-- Source data follows --

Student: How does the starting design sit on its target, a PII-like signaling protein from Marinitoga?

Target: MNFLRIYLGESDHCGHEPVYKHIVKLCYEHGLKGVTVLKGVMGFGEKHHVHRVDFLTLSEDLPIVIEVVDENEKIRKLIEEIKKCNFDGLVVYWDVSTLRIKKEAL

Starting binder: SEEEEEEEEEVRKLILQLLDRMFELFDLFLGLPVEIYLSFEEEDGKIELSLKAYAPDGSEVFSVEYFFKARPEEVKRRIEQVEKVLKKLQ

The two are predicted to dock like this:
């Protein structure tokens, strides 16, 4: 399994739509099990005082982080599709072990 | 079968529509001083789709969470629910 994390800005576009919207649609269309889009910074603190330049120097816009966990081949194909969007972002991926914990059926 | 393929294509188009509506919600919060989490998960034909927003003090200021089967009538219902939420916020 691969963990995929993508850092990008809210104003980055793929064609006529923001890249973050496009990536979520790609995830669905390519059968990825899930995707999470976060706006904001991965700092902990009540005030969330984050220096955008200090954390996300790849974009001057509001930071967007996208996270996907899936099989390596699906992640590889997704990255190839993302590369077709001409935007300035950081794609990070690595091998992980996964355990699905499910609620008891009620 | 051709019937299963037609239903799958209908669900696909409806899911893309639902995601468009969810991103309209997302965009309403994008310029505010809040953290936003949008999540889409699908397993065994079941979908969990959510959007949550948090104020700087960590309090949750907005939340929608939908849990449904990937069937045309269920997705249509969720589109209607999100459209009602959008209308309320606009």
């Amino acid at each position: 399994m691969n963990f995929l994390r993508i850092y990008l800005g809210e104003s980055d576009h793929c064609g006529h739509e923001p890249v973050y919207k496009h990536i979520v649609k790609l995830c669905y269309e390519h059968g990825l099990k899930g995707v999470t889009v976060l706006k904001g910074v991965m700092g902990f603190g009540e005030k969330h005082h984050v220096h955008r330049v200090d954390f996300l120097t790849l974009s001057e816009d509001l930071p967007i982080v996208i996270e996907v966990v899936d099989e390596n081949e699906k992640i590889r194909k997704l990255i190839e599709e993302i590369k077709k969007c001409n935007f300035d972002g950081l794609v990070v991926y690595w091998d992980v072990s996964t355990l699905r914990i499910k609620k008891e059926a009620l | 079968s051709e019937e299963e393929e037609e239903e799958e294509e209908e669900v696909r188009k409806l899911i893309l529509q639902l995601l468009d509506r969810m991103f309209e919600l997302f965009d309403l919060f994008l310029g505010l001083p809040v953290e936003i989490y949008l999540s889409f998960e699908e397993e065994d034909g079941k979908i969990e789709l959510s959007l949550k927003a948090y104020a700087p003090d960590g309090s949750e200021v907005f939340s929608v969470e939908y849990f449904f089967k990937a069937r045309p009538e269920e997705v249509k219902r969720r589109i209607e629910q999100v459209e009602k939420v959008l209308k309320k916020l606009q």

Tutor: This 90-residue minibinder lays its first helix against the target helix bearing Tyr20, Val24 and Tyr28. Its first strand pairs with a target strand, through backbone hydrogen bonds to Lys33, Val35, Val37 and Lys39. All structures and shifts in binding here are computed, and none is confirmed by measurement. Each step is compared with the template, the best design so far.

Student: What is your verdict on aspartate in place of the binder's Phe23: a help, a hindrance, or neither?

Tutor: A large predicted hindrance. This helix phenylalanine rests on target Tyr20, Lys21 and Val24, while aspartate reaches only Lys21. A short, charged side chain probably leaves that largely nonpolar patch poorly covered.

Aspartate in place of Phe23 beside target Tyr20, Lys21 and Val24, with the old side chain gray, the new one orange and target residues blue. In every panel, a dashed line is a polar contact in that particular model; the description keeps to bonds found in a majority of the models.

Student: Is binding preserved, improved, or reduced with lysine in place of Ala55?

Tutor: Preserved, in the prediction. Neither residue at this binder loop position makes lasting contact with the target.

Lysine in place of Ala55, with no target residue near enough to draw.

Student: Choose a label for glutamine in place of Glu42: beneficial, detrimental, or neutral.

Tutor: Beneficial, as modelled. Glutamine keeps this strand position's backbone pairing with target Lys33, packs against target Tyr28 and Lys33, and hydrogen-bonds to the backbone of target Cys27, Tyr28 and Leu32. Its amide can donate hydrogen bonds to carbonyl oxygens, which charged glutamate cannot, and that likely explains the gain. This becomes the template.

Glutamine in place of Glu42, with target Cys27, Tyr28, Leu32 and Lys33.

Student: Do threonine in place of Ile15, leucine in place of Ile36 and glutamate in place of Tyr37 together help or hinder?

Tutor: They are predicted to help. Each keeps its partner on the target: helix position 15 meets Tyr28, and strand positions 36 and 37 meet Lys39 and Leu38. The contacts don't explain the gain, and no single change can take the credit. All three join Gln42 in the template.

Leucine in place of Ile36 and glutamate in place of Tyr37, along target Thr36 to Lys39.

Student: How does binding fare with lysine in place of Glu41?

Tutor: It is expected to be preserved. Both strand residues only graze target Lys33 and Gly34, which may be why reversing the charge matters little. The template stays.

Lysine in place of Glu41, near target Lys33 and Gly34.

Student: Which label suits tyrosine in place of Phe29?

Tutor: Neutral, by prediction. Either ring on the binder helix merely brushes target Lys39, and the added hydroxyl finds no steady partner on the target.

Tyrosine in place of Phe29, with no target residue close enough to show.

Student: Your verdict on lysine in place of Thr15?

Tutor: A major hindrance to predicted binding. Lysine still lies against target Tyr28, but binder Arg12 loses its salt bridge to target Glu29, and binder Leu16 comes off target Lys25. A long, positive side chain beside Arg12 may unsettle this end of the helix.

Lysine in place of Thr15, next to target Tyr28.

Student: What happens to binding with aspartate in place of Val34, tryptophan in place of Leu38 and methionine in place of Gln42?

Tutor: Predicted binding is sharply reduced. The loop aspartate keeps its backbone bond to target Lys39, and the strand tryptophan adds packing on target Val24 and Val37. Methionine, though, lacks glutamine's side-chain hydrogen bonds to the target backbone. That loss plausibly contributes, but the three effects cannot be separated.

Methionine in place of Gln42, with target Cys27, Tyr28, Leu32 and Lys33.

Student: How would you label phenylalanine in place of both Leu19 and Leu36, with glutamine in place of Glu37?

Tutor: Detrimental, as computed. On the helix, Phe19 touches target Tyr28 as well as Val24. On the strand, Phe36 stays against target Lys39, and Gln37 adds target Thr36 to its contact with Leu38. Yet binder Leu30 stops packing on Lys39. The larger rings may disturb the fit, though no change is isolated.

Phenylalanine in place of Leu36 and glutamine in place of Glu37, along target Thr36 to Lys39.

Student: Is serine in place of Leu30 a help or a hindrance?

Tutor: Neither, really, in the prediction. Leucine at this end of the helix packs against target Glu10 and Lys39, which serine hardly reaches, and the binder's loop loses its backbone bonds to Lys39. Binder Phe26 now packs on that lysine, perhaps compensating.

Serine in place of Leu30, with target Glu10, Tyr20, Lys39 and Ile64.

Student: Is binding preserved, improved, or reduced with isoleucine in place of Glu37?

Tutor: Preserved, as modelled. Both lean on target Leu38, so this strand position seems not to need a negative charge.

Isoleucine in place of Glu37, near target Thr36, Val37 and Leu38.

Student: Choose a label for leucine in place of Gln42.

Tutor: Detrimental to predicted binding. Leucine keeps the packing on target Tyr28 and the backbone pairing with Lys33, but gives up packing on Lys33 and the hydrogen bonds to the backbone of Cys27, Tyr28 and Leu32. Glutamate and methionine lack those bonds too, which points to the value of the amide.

-- Source data concluded --

> [Problem statement] The records above need to be transcribed in full. Keep every character unchanged.

> [Task response]
Student: How does the starting design sit on its target, a PII-like signaling protein from Marinitoga?

Target: MNFLRIYLGESDHCGHEPVYKHIVKLCYEHGLKGVTVLKGVMGFGEKHHVHRVDFLTLSEDLPIVIEVVDENEKIRKLIEEIKKCNFDGLVVYWDVSTLRIKKEAL

Starting binder: SEEEEEEEEEVRKLILQLLDRMFELFDLFLGLPVEIYLSFEEEDGKIELSLKAYAPDGSEVFSVEYFFKARPEEVKRRIEQVEKVLKKLQ

The two are predicted to dock like this:
């Protein structure tokens, strides 16, 4: 399994739509099990005082982080599709072990 | 079968529509001083789709969470629910 994390800005576009919207649609269309889009910074603190330049120097816009966990081949194909969007972002991926914990059926 | 393929294509188009509506919600919060989490998960034909927003003090200021089967009538219902939420916020 691969963990995929993508850092990008809210104003980055793929064609006529923001890249973050496009990536979520790609995830669905390519059968990825899930995707999470976060706006904001991965700092902990009540005030969330984050220096955008200090954390996300790849974009001057509001930071967007996208996270996907899936099989390596699906992640590889997704990255190839993302590369077709001409935007300035950081794609990070690595091998992980996964355990699905499910609620008891009620 | 051709019937299963037609239903799958209908669900696909409806899911893309639902995601468009969810991103309209997302965009309403994008310029505010809040953290936003949008999540889409699908397993065994079941979908969990959510959007949550948090104020700087960590309090949750907005939340929608939908849990449904990937069937045309269920997705249509969720589109209607999100459209009602959008209308309320606009």
């Amino acid at each position: 399994m691969n963990f995929l994390r993508i850092y990008l800005g809210e104003s980055d576009h793929c064609g006529h739509e923001p890249v973050y919207k496009h990536i979520v649609k790609l995830c669905y269309e390519h059968g990825l099990k899930g995707v999470t889009v976060l706006k904001g910074v991965m700092g902990f603190g009540e005030k969330h005082h984050v220096h955008r330049v200090d954390f996300l120097t790849l974009s001057e816009d509001l930071p967007i982080v996208i996270e996907v966990v899936d099989e390596n081949e699906k992640i590889r194909k997704l990255i190839e599709e993302i590369k077709k969007c001409n935007f300035d972002g950081l794609v990070v991926y690595w091998d992980v072990s996964t355990l699905r914990i499910k609620k008891e059926a009620l | 079968s051709e019937e299963e393929e037609e239903e799958e294509e209908e669900v696909r188009k409806l899911i893309l529509q639902l995601l468009d509506r969810m991103f309209e919600l997302f965009d309403l919060f994008l310029g505010l001083p809040v953290e936003i989490y949008l999540s889409f998960e699908e397993e065994d034909g079941k979908i969990e789709l959510s959007l949550k927003a948090y104020a700087p003090d960590g309090s949750e200021v907005f939340s929608v969470e939908y849990f449904f089967k990937a069937r045309p009538e269920e997705v249509k219902r969720r589109i209607e629910q999100v459209e009602k939420v959008l209308k309320k916020l606009q």

Tutor: This 90-residue minibinder lays its first helix against the target helix bearing Tyr20, Val24 and Tyr28. Its first strand pairs with a target strand, through backbone hydrogen bonds to Lys33, Val35, Val37 and Lys39. All structures and shifts in binding here are computed, and none is confirmed by measurement. Each step is compared with the template, the best design so far.

Student: What is your verdict on aspartate in place of the binder's Phe23: a help, a hindrance, or neither?

Tutor: A large predicted hindrance. This helix phenylalanine rests on target Tyr20, Lys21 and Val24, while aspartate reaches only Lys21. A short, charged side chain probably leaves that largely nonpolar patch poorly covered.

Aspartate in place of Phe23 beside target Tyr20, Lys21 and Val24, with the old side chain gray, the new one orange and target residues blue. In every panel, a dashed line is a polar contact in that particular model; the description keeps to bonds found in a majority of the models.

Student: Is binding preserved, improved, or reduced with lysine in place of Ala55?

Tutor: Preserved, in the prediction. Neither residue at this binder loop position makes lasting contact with the target.

Lysine in place of Ala55, with no target residue near enough to draw.

Student: Choose a label for glutamine in place of Glu42: beneficial, detrimental, or neutral.

Tutor: Beneficial, as modelled. Glutamine keeps this strand position's backbone pairing with target Lys33, packs against target Tyr28 and Lys33, and hydrogen-bonds to the backbone of target Cys27, Tyr28 and Leu32. Its amide can donate hydrogen bonds to carbonyl oxygens, which charged glutamate cannot, and that likely explains the gain. This becomes the template.

Glutamine in place of Glu42, with target Cys27, Tyr28, Leu32 and Lys33.

Student: Do threonine in place of Ile15, leucine in place of Ile36 and glutamate in place of Tyr37 together help or hinder?

Tutor: They are predicted to help. Each keeps its partner on the target: helix position 15 meets Tyr28, and strand positions 36 and 37 meet Lys39 and Leu38. The contacts don't explain the gain, and no single change can take the credit. All three join Gln42 in the template.

Leucine in place of Ile36 and glutamate in place of Tyr37, along target Thr36 to Lys39.

Student: How does binding fare with lysine in place of Glu41?

Tutor: It is expected to be preserved. Both strand residues only graze target Lys33 and Gly34, which may be why reversing the charge matters little. The template stays.

Lysine in place of Glu41, near target Lys33 and Gly34.

Student: Which label suits tyrosine in place of Phe29?

Tutor: Neutral, by prediction. Either ring on the binder helix merely brushes target Lys39, and the added hydroxyl finds no steady partner on the target.

Tyrosine in place of Phe29, with no target residue close enough to show.

Student: Your verdict on lysine in place of Thr15?

Tutor: A major hindrance to predicted binding. Lysine still lies against target Tyr28, but binder Arg12 loses its salt bridge to target Glu29, and binder Leu16 comes off target Lys25. A long, positive side chain beside Arg12 may unsettle this end of the helix.

Lysine in place of Thr15, next to target Tyr28.

Student: What happens to binding with aspartate in place of Val34, tryptophan in place of Leu38 and methionine in place of Gln42?

Tutor: Predicted binding is sharply reduced. The loop aspartate keeps its backbone bond to target Lys39, and the strand tryptophan adds packing on target Val24 and Val37. Methionine, though, lacks glutamine's side-chain hydrogen bonds to the target backbone. That loss plausibly contributes, but the three effects cannot be separated.

Methionine in place of Gln42, with target Cys27, Tyr28, Leu32 and Lys33.

Student: How would you label phenylalanine in place of both Leu19 and Leu36, with glutamine in place of Glu37?

Tutor: Detrimental, as computed. On the helix, Phe19 touches target Tyr28 as well as Val24. On the strand, Phe36 stays against target Lys39, and Gln37 adds target Thr36 to its contact with Leu38. Yet binder Leu30 stops packing on Lys39. The larger rings may disturb the fit, though no change is isolated.

Phenylalanine in place of Leu36 and glutamine in place of Glu37, along target Thr36 to Lys39.

Student: Is serine in place of Leu30 a help or a hindrance?

Tutor: Neither, really, in the prediction. Leucine at this end of the helix packs against target Glu10 and Lys39, which serine hardly reaches, and the binder's loop loses its backbone bonds to Lys39. Binder Phe26 now packs on that lysine, perhaps compensating.

Serine in place of Leu30, with target Glu10, Tyr20, Lys39 and Ile64.

Student: Is binding preserved, improved, or reduced with isoleucine in place of Glu37?

Tutor: Preserved, as modelled. Both lean on target Leu38, so this strand position seems not to need a negative charge.

Isoleucine in place of Glu37, near target Thr36, Val37 and Leu38.

Student: Choose a label for leucine in place of Gln42.

Tutor: Detrimental to predicted binding. Leucine keeps the packing on target Tyr28 and the backbone pairing with Lys33, but gives up packing on Lys33 and the hydrogen bonds to the backbone of Cys27, Tyr28 and Leu32. Glutamate and methionine lack those bonds too, which points to the value of the amide.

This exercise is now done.